What the task requires: Leave every picture behind and copy the rest of the entries below exactly.

Source data:
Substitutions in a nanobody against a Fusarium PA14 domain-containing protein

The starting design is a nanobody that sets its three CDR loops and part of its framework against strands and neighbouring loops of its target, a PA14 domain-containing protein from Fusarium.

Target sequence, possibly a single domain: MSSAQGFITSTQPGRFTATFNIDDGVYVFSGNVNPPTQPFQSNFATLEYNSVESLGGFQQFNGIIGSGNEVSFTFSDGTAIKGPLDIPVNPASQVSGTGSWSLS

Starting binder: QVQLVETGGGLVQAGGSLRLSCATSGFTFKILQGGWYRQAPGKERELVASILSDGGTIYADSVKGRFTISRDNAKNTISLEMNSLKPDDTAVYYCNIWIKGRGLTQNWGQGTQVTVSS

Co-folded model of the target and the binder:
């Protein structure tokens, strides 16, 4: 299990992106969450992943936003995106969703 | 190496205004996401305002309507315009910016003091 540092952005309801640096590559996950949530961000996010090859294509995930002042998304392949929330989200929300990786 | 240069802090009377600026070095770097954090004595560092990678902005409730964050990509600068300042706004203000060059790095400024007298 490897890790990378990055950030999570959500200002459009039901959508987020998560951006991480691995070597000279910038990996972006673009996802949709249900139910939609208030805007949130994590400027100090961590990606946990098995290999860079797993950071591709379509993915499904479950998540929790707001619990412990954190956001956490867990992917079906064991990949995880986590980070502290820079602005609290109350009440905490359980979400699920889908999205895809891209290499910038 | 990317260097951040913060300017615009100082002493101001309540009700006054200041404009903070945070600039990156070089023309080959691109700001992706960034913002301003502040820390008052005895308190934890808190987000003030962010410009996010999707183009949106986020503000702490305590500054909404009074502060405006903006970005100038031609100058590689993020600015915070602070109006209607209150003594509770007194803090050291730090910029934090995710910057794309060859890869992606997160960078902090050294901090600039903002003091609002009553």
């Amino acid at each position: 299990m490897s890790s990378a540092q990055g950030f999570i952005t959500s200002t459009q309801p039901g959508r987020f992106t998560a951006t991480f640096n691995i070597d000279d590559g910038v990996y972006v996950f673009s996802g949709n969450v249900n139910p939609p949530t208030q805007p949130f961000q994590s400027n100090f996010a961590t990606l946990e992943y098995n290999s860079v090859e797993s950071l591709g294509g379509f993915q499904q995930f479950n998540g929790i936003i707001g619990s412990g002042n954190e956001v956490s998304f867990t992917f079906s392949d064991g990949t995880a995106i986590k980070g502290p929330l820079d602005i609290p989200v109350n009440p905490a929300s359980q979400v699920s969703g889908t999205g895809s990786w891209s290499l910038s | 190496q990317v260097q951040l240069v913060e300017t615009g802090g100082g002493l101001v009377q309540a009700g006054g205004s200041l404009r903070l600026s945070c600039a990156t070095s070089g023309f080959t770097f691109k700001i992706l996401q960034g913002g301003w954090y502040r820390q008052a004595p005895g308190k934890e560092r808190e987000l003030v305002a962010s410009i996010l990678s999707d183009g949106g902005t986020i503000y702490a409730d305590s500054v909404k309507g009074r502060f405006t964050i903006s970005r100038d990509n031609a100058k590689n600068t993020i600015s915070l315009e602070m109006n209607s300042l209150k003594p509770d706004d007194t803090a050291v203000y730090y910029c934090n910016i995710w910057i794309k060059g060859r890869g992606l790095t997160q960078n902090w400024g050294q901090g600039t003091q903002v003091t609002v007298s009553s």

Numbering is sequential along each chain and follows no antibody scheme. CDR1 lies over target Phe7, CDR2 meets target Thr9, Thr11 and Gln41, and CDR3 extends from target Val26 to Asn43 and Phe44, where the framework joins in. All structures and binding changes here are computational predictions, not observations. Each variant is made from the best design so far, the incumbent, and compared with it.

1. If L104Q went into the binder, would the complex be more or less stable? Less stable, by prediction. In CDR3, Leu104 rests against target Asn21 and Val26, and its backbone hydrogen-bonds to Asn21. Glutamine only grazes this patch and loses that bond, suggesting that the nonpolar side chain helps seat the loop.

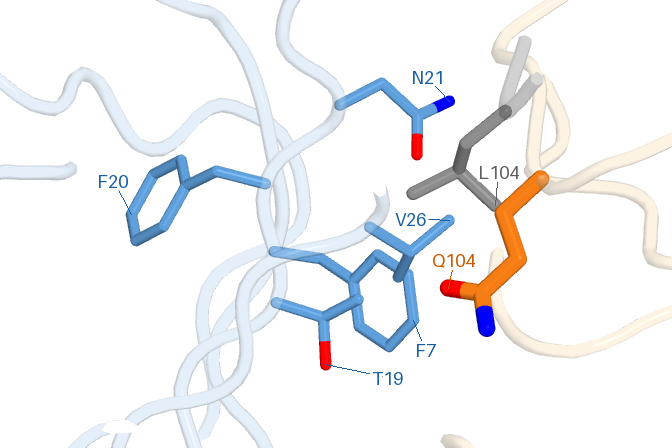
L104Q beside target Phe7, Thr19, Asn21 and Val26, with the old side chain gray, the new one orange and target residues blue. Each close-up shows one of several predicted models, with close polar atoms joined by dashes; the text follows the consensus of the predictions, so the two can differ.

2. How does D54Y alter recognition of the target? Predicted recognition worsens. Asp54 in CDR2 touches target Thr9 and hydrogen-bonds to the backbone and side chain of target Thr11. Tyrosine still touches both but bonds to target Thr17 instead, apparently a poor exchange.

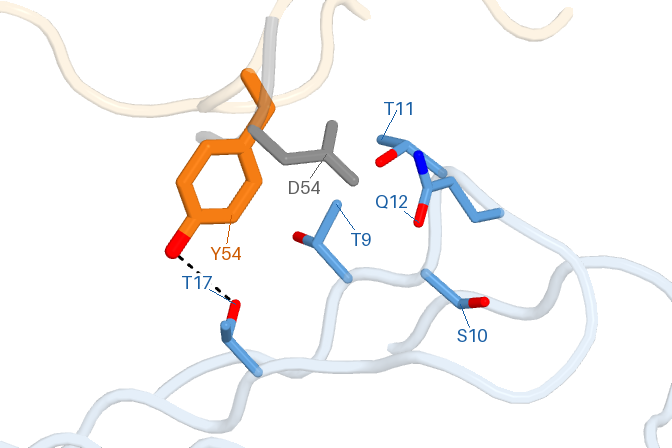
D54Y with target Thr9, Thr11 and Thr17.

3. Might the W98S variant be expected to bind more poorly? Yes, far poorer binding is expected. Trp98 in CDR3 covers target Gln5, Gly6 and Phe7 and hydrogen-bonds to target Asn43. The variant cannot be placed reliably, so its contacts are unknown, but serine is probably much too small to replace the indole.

Output of the task:
Substitutions in a nanobody against a Fusarium PA14 domain-containing protein

The starting design is a nanobody that sets its three CDR loops and part of its framework against strands and neighbouring loops of its target, a PA14 domain-containing protein from Fusarium.

Target sequence, possibly a single domain: MSSAQGFITSTQPGRFTATFNIDDGVYVFSGNVNPPTQPFQSNFATLEYNSVESLGGFQQFNGIIGSGNEVSFTFSDGTAIKGPLDIPVNPASQVSGTGSWSLS

Starting binder: QVQLVETGGGLVQAGGSLRLSCATSGFTFKILQGGWYRQAPGKERELVASILSDGGTIYADSVKGRFTISRDNAKNTISLEMNSLKPDDTAVYYCNIWIKGRGLTQNWGQGTQVTVSS

Co-folded model of the target and the binder:
């Protein structure tokens, strides 16, 4: 299990992106969450992943936003995106969703 | 190496205004996401305002309507315009910016003091 540092952005309801640096590559996950949530961000996010090859294509995930002042998304392949929330989200929300990786 | 240069802090009377600026070095770097954090004595560092990678902005409730964050990509600068300042706004203000060059790095400024007298 490897890790990378990055950030999570959500200002459009039901959508987020998560951006991480691995070597000279910038990996972006673009996802949709249900139910939609208030805007949130994590400027100090961590990606946990098995290999860079797993950071591709379509993915499904479950998540929790707001619990412990954190956001956490867990992917079906064991990949995880986590980070502290820079602005609290109350009440905490359980979400699920889908999205895809891209290499910038 | 990317260097951040913060300017615009100082002493101001309540009700006054200041404009903070945070600039990156070089023309080959691109700001992706960034913002301003502040820390008052005895308190934890808190987000003030962010410009996010999707183009949106986020503000702490305590500054909404009074502060405006903006970005100038031609100058590689993020600015915070602070109006209607209150003594509770007194803090050291730090910029934090995710910057794309060859890869992606997160960078902090050294901090600039903002003091609002009553």
């Amino acid at each position: 299990m490897s890790s990378a540092q990055g950030f999570i952005t959500s200002t459009q309801p039901g959508r987020f992106t998560a951006t991480f640096n691995i070597d000279d590559g910038v990996y972006v996950f673009s996802g949709n969450v249900n139910p939609p949530t208030q805007p949130f961000q994590s400027n100090f996010a961590t990606l946990e992943y098995n290999s860079v090859e797993s950071l591709g294509g379509f993915q499904q995930f479950n998540g929790i936003i707001g619990s412990g002042n954190e956001v956490s998304f867990t992917f079906s392949d064991g990949t995880a995106i986590k980070g502290p929330l820079d602005i609290p989200v109350n009440p905490a929300s359980q979400v699920s969703g889908t999205g895809s990786w891209s290499l910038s | 190496q990317v260097q951040l240069v913060e300017t615009g802090g100082g002493l101001v009377q309540a009700g006054g205004s200041l404009r903070l600026s945070c600039a990156t070095s070089g023309f080959t770097f691109k700001i992706l996401q960034g913002g301003w954090y502040r820390q008052a004595p005895g308190k934890e560092r808190e987000l003030v305002a962010s410009i996010l990678s999707d183009g949106g902005t986020i503000y702490a409730d305590s500054v909404k309507g009074r502060f405006t964050i903006s970005r100038d990509n031609a100058k590689n600068t993020i600015s915070l315009e602070m109006n209607s300042l209150k003594p509770d706004d007194t803090a050291v203000y730090y910029c934090n910016i995710w910057i794309k060059g060859r890869g992606l790095t997160q960078n902090w400024g050294q901090g600039t003091q903002v003091t609002v007298s009553s």

Numbering is sequential along each chain and follows no antibody scheme. CDR1 lies over target Phe7, CDR2 meets target Thr9, Thr11 and Gln41, and CDR3 extends from target Val26 to Asn43 and Phe44, where the framework joins in. All structures and binding changes here are computational predictions, not observations. Each variant is made from the best design so far, the incumbent, and compared with it.

1. If L104Q went into the binder, would the complex be more or less stable? Less stable, by prediction. In CDR3, Leu104 rests against target Asn21 and Val26, and its backbone hydrogen-bonds to Asn21. Glutamine only grazes this patch and loses that bond, suggesting that the nonpolar side chain helps seat the loop.

L104Q beside target Phe7, Thr19, Asn21 and Val26, with the old side chain gray, the new one orange and target residues blue. Each close-up shows one of several predicted models, with close polar atoms joined by dashes; the text follows the consensus of the predictions, so the two can differ.

2. How does D54Y alter recognition of the target? Predicted recognition worsens. Asp54 in CDR2 touches target Thr9 and hydrogen-bonds to the backbone and side chain of target Thr11. Tyrosine still touches both but bonds to target Thr17 instead, apparently a poor exchange.

D54Y with target Thr9, Thr11 and Thr17.

3. Might the W98S variant be expected to bind more poorly? Yes, far poorer binding is expected. Trp98 in CDR3 covers target Gln5, Gly6 and Phe7 and hydrogen-bonds to target Asn43. The variant cannot be placed reliably, so its contacts are unknown, but serine is probably much too small to replace the indole.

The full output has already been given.